→ Extracted data entries:
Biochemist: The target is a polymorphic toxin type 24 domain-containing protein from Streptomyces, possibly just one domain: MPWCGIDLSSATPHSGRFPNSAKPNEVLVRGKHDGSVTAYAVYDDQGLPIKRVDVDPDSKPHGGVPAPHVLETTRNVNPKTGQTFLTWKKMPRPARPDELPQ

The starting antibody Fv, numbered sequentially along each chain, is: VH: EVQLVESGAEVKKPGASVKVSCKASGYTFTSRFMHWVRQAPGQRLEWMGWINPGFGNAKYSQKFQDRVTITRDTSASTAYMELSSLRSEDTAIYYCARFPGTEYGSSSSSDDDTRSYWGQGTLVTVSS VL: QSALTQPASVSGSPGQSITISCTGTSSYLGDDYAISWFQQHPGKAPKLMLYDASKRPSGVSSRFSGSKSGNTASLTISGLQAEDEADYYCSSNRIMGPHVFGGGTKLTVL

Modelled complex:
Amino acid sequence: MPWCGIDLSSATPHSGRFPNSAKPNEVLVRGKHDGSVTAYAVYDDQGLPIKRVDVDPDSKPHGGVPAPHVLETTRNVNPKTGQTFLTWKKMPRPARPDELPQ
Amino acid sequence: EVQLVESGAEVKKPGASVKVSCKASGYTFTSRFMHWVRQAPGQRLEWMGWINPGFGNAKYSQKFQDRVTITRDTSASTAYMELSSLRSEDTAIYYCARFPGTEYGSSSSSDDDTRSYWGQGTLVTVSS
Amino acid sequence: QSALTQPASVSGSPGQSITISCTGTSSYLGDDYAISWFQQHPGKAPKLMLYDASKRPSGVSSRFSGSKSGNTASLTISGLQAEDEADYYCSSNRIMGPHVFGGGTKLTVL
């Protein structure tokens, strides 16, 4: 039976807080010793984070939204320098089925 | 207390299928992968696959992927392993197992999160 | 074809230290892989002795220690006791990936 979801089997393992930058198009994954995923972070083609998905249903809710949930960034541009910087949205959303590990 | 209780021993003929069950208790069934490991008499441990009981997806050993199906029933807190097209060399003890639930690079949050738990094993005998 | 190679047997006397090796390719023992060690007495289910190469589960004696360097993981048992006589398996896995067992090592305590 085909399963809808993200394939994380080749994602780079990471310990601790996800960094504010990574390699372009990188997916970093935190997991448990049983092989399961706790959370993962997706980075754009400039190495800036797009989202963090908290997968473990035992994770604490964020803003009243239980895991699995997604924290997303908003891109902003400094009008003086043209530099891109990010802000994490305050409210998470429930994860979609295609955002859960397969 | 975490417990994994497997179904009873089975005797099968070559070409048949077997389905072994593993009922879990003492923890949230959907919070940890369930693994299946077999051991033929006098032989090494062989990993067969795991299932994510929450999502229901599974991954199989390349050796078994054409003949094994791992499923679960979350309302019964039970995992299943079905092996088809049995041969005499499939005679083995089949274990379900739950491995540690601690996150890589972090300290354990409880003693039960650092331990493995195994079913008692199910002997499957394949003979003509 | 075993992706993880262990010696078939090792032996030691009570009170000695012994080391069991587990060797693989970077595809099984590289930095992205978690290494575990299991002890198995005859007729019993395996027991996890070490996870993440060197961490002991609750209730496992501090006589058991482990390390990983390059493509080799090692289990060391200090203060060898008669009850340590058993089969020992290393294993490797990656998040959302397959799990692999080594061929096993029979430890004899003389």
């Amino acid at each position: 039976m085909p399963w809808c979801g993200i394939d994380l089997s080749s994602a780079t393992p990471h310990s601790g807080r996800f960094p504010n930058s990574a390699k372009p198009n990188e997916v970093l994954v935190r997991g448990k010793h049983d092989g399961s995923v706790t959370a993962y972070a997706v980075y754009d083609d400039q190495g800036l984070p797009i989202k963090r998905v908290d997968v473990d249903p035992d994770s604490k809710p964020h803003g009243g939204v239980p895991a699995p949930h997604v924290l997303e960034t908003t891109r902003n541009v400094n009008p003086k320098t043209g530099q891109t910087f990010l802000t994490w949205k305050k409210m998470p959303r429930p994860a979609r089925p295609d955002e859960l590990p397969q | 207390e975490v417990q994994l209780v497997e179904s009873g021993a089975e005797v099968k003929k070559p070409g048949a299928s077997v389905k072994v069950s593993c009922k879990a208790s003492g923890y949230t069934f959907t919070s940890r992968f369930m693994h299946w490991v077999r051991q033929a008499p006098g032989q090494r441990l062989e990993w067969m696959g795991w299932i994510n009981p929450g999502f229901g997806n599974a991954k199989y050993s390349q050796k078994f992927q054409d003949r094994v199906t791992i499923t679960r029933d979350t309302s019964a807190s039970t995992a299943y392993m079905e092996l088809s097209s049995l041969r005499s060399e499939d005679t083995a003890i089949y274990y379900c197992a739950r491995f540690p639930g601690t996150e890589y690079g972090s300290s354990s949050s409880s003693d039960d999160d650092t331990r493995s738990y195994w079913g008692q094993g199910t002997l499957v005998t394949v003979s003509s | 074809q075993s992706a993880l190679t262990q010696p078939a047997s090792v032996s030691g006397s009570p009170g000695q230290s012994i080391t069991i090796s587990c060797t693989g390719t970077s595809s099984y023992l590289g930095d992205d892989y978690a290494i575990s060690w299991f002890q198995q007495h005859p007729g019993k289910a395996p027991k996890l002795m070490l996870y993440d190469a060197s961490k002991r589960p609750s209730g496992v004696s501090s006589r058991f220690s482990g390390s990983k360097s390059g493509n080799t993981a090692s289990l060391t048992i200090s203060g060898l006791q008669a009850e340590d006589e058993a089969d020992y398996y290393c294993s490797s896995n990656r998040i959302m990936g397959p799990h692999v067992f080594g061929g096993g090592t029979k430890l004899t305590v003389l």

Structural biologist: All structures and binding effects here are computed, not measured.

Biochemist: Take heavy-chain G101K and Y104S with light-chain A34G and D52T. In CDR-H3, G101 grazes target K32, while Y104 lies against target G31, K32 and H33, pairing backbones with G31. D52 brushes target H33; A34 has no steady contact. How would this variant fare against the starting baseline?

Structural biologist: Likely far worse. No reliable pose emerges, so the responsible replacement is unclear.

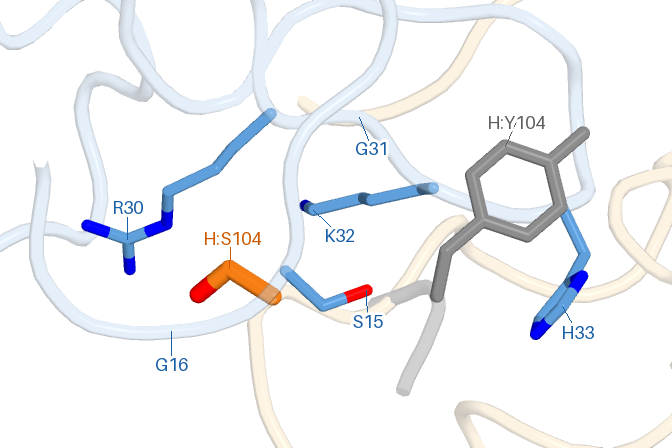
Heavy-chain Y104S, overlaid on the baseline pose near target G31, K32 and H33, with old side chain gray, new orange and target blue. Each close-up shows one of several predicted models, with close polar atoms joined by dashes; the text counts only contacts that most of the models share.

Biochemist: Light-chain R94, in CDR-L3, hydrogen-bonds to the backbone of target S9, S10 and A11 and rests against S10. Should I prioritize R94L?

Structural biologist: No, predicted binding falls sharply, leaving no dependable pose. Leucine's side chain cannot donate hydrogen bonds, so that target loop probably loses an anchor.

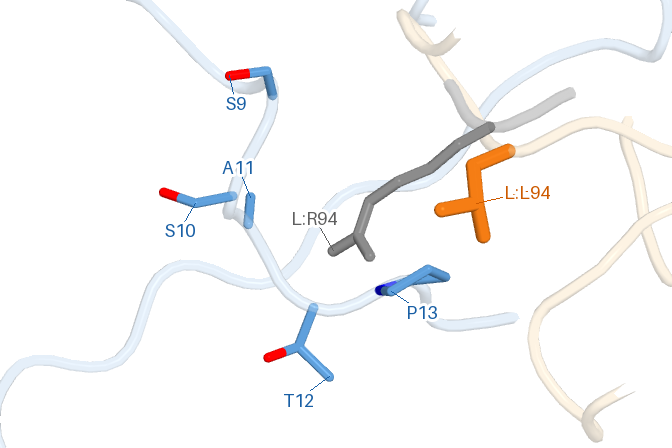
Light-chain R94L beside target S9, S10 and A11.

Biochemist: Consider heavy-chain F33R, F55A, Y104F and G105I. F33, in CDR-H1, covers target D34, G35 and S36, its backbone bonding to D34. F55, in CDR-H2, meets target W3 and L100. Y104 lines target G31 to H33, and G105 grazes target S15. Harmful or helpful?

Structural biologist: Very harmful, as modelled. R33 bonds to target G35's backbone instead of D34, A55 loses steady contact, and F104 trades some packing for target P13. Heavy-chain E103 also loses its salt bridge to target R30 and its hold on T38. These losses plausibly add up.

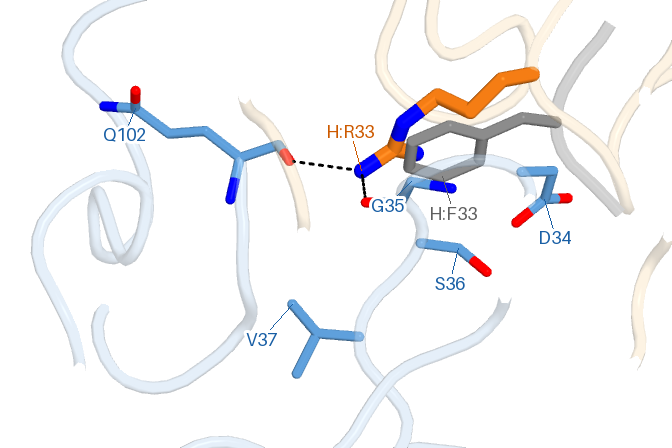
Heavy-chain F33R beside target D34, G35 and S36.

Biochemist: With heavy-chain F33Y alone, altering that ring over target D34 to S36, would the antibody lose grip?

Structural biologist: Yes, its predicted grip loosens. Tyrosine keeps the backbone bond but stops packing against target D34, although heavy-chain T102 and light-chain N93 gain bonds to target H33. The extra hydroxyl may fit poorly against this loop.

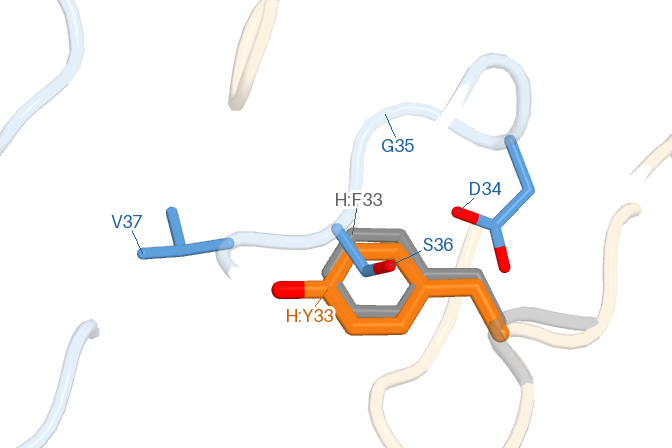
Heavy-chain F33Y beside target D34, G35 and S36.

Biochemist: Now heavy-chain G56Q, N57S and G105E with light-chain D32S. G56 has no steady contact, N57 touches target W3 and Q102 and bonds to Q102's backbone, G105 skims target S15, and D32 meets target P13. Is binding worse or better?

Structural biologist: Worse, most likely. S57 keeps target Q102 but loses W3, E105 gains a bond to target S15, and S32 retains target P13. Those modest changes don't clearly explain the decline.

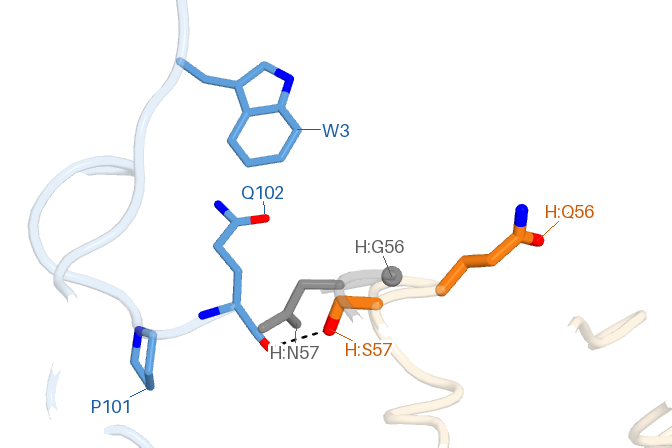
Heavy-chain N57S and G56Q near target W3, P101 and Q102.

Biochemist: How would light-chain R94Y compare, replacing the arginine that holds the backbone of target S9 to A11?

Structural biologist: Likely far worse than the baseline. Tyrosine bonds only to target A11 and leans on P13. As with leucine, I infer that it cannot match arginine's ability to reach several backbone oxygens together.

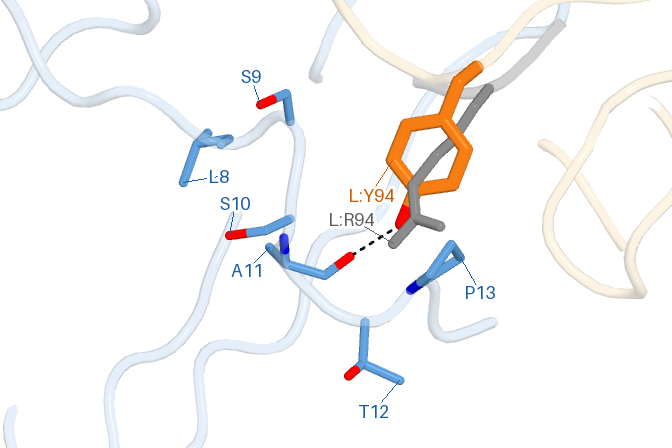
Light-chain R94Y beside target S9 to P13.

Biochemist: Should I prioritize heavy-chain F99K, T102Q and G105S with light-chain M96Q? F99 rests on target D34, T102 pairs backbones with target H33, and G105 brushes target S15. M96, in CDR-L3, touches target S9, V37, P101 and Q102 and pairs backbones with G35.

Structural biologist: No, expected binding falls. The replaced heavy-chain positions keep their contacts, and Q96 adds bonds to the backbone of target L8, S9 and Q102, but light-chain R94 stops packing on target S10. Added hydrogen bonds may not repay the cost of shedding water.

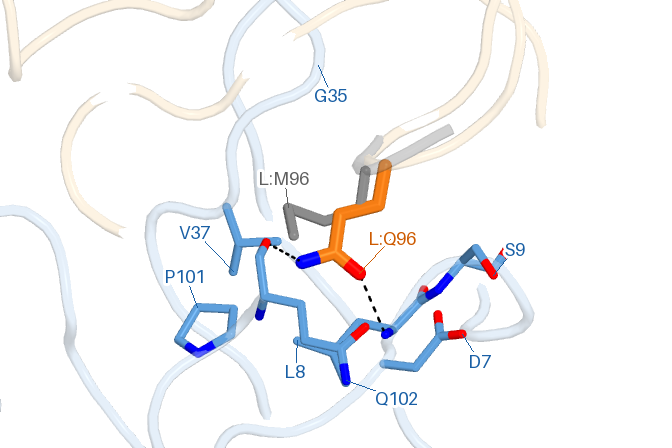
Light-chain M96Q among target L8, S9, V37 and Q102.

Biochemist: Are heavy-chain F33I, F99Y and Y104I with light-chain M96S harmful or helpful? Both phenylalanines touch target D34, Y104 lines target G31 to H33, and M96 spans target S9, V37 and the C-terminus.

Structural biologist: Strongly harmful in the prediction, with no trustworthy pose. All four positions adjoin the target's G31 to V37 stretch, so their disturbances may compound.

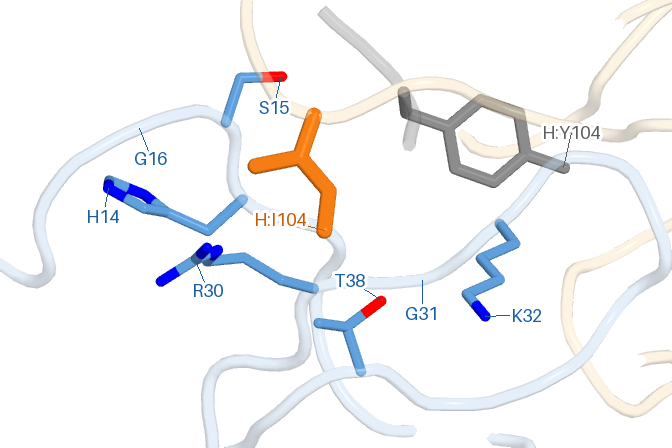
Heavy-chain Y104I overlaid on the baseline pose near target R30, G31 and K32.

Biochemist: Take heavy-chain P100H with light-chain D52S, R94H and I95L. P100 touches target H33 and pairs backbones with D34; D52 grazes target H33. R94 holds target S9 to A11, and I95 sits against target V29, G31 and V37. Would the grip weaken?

→ Directions for this task: Find each line above that contains "several", and copy those lines.

→ Response below:
Heavy-chain Y104S, overlaid on the baseline pose near target G31, K32 and H33, with old side chain gray, new orange and target blue. Each close-up shows one of several predicted models, with close polar atoms joined by dashes; the text counts only contacts that most of the models share.
Structural biologist: Likely far worse than the baseline. Tyrosine bonds only to target A11 and leans on P13. As with leucine, I infer that it cannot match arginine's ability to reach several backbone oxygens together.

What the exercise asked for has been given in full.